Grief worsens every decade
My Grandfather passed away in the 1970s when I was still young. He was my entire world, and I was very, very close to him. He tought me about tradition and how to treat others with love and respect. He taught me the outdoors. He spent genuine time with me and a lot of it. I can still feel the love he radiated swelling inside of me. He lived at a beautiful grand lake house up north and was the life of any party. Boating, conversation, relaxation, laughter is what I remember the most. I spent every weekend and summer with him. He had experienced great loss earlier in his life and was just happy for each day and to be surrounded by loved ones and grandchildren. He had a special magic about him that I have never found anywhere else or in anyone else.
Grandmother did not tell us he got sick until after he was gone. My parents did not tell me either. He went from perfectly healthy and robust to deceased in a couple of weeks. We (including my parents) still do not understand what happened to him. The doctor said it was leukemia, but it does not make sense to the family even to this day as he was totally healthy and feeling great. He was 73, and our feeling is that it would likely have taken longer than 2 weeks for someone to pass of leukemia. Perhaps we are wrong, but even my uncle who is a doctor is very suspicious.

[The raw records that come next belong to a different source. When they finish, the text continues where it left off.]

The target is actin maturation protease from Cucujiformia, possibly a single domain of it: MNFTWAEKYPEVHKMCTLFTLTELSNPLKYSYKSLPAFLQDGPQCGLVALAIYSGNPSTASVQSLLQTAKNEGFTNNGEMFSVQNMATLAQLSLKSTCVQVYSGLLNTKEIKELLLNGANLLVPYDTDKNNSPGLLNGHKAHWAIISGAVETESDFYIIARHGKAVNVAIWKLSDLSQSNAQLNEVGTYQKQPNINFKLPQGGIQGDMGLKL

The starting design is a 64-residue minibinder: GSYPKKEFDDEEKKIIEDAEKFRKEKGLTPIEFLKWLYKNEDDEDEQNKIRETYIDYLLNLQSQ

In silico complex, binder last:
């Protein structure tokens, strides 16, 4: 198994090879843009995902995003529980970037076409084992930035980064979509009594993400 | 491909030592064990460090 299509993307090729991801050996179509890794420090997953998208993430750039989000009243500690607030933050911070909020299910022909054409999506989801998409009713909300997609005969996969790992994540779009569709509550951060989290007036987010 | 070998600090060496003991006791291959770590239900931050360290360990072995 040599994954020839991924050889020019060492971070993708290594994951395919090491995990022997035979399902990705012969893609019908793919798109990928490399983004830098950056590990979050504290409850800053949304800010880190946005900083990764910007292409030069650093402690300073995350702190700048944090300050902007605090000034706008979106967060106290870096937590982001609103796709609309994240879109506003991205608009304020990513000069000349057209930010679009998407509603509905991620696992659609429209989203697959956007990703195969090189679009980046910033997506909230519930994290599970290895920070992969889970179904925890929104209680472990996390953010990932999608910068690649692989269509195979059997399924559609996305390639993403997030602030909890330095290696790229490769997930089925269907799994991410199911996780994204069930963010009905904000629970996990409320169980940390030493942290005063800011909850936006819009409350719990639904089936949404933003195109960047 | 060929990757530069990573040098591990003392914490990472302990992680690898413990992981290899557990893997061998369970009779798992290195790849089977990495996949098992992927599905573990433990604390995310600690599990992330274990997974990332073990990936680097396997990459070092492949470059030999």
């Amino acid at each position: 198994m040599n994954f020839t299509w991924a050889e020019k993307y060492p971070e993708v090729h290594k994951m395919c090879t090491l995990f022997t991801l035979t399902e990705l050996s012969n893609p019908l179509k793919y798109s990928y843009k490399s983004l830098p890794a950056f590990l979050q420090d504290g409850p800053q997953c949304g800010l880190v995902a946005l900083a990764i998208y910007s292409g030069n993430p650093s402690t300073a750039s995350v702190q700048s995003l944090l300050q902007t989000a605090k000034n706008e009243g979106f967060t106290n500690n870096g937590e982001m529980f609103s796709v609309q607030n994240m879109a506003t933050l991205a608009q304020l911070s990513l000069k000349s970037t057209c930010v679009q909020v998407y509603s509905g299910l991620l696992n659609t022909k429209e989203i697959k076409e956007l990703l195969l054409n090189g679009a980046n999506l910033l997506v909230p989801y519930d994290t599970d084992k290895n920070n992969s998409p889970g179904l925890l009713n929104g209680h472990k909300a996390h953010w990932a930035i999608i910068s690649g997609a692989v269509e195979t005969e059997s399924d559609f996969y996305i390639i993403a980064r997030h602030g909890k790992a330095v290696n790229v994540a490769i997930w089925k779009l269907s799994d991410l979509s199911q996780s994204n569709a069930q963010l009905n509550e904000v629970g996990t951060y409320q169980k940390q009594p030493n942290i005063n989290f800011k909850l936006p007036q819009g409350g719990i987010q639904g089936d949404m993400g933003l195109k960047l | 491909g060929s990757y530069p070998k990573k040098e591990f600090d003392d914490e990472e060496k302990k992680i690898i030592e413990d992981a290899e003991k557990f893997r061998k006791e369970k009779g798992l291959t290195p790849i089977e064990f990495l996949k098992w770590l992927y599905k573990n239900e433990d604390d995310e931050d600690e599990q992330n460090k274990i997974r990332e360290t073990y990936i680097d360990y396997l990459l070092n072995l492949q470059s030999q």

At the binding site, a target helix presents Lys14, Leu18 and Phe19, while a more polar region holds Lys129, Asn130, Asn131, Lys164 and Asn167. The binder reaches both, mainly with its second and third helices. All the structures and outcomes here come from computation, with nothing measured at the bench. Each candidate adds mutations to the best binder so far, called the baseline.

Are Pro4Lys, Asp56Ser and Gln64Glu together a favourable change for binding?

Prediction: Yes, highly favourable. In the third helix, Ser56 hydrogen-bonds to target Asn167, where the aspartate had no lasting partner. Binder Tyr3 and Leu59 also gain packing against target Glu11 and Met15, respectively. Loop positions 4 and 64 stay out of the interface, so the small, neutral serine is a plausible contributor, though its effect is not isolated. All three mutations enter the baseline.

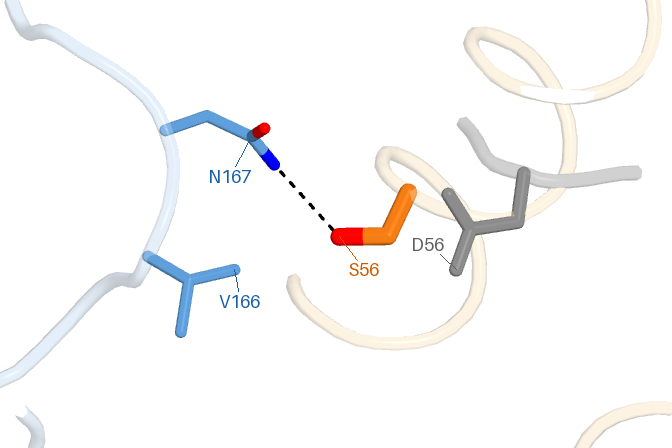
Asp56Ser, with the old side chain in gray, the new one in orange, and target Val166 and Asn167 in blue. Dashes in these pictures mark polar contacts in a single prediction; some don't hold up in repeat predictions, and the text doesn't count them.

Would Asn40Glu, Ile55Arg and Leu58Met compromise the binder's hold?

The pain of his loss haunts me horribly to this day. I wear it like a heavy jacket that keeps getting heavier, and I can not escape the pain of his loss. I wonder if he asked to see any of his grandchildren on his deathbed, and I wonder if he was comforted at all. No one understands and our family has never been the same. Most of us were taken to the gravesite as the first notification of his passing.
I am successful, married and with beautiful young children and should not be thinking about this anymore as it does not make any sense... Yet the pain of loss will not go away. I have lost other close loved ones since and do not have these feelings. I think about my Grandfather every day. Sometimes I wonder if I have post traumatic stress disorder, but I do not believe in any one specific diagnosis as an answer or a pathway to healing. I believe I just have a broken heart. Any comments would be appreciated. Thank you.